After I finish my sketching duties close to the end of one of our dives, I explore the length of the wreck, impressed by how riveted students are, concentrating on their work. The most diverse coral growth on the shipwreck is at the midsection of the base line. There, I find one of the students making a drawing of a plank of wood covered in a mountainous star coral. A large, spiny lobster seeks shelter under the coral, while a crab tentatively makes its way around the grooves.

Back on board and dripping wet from the second dive, 22-year-old Royer Coloner from Costa Rica, and Franklin, his team instructor, perform a secret handshake. Glancing down at the measurements on the slate, Franklin offers some suggestions on Coloner’s drawings.

“Finito?” he asks. No, “Terminamos,” Coloner corrects, as Franklin laughs at his own limited Spanish. Maria Suarez Toro, who runs an ocean-archaeology cultural organization in Costa Rica, comes to translate. She's on site for the week to supervise the five Costa Rican youth who joined the program.

“We have archaeology programs in Costa Rica, so this type of work is not new for the students, but coming here is a way for them to learn new techniques and experience cultural exchange,” she says.Top of Form

Coloner tells me he is a volunteer and president of a community dive center in Costa Rica, and was chosen to participate in YDWP for a second year: “I want to be a dive instructor, so by completing this course, I get hours toward my certification. When I learned pirates really existed by seeing artifacts in the History of Diving Museum in Islamorada, I realized I wanted to be an archaeologist too.”

The in-water portion of the course is not without drama, and the students get a lesson: Always be alert. During one of our mapping dives, Franklin suddenly yells underwater and speedily swims around tapping students and giving the “up” signal.

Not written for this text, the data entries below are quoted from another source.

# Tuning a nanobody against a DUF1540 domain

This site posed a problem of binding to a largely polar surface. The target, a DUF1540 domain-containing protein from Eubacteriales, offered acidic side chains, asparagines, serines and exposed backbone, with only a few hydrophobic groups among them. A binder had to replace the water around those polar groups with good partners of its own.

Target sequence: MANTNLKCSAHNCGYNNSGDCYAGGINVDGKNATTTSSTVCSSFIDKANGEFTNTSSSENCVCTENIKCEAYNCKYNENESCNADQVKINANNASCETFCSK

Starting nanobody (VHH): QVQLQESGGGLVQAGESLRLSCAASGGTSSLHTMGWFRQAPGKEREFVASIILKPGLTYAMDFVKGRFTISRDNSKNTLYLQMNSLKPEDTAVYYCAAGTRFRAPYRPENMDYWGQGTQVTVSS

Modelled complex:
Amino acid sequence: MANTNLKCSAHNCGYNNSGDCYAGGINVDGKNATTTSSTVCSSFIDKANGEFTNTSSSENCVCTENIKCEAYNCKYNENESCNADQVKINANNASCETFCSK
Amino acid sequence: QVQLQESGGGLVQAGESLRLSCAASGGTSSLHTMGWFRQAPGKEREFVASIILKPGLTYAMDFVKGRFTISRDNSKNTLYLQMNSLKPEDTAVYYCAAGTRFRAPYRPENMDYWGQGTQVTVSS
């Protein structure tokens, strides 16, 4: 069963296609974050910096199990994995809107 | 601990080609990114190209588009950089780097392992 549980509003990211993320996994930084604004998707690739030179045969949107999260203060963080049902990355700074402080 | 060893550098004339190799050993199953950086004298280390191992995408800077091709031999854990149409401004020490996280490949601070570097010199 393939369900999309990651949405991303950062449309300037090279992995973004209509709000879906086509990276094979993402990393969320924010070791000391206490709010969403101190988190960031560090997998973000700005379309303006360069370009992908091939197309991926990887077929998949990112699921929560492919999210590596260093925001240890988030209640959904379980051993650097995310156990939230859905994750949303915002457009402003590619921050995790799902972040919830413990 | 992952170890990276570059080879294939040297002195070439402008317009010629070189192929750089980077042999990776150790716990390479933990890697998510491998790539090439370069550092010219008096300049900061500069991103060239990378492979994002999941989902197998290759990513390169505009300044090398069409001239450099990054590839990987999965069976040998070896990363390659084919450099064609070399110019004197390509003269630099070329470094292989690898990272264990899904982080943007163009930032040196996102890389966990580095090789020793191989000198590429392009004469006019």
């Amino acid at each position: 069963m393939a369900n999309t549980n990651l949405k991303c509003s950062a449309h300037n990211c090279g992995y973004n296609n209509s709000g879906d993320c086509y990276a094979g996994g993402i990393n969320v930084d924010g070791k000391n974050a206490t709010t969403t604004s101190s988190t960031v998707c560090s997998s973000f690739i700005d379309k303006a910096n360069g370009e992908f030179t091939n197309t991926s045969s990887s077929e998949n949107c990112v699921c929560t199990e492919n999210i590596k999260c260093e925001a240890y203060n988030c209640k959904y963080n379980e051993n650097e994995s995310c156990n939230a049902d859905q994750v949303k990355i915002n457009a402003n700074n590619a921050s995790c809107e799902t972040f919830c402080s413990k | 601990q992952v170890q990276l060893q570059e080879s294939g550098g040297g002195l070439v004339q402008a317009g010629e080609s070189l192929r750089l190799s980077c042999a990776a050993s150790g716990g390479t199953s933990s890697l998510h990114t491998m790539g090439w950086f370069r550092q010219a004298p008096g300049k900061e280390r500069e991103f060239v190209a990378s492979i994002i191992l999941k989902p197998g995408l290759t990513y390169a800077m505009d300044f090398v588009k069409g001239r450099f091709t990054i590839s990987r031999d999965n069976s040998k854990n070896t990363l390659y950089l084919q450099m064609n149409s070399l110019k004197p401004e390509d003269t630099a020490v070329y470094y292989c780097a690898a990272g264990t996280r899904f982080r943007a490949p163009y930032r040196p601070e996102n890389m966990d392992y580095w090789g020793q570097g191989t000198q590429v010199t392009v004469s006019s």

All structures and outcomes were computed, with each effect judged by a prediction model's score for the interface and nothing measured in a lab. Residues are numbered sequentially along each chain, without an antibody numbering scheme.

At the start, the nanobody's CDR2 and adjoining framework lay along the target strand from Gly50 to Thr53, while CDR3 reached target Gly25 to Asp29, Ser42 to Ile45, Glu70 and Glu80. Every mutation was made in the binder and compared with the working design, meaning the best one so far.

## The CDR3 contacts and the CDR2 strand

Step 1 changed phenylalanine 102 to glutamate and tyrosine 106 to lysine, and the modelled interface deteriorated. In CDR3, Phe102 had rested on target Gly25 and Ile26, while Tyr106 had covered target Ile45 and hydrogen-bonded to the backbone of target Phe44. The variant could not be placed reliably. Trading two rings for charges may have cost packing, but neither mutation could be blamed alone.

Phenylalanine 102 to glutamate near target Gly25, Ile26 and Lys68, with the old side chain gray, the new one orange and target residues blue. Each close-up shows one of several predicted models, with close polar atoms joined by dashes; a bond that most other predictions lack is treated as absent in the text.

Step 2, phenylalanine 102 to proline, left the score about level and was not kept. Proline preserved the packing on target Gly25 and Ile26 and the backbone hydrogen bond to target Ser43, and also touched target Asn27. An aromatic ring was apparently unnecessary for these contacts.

Fifteen divers or so tread water on the surface, where we learn that the anchor had suddenly slipped and was moving perilously close to the shipwreck site, which could destroy the remains. After 10 minutes, the anchor is retrieved and planted safely again. “Not only would the anchor dragging potentially disrupt the artifacts, but it also creates dust storms and messes with our visibility,” Franklin says back on the boat. “We had to take people away from the boat until we corrected the problem.”

Getting Results

On return journeys, students are splayed out on the boat in a comical fashion, tired from the two dives that usually each last an hour. Gatorade in hand, Pedro Ramos, superintendent of the Everglades and Dry Tortugas National Park, joins them on the boat. “If we don’t know our history, it’s hard to know where we came from,” he says with passion, addressing a group of students drying off. “From floating on the surface, it was amazing to see young people document a place that might otherwise be forgotten.”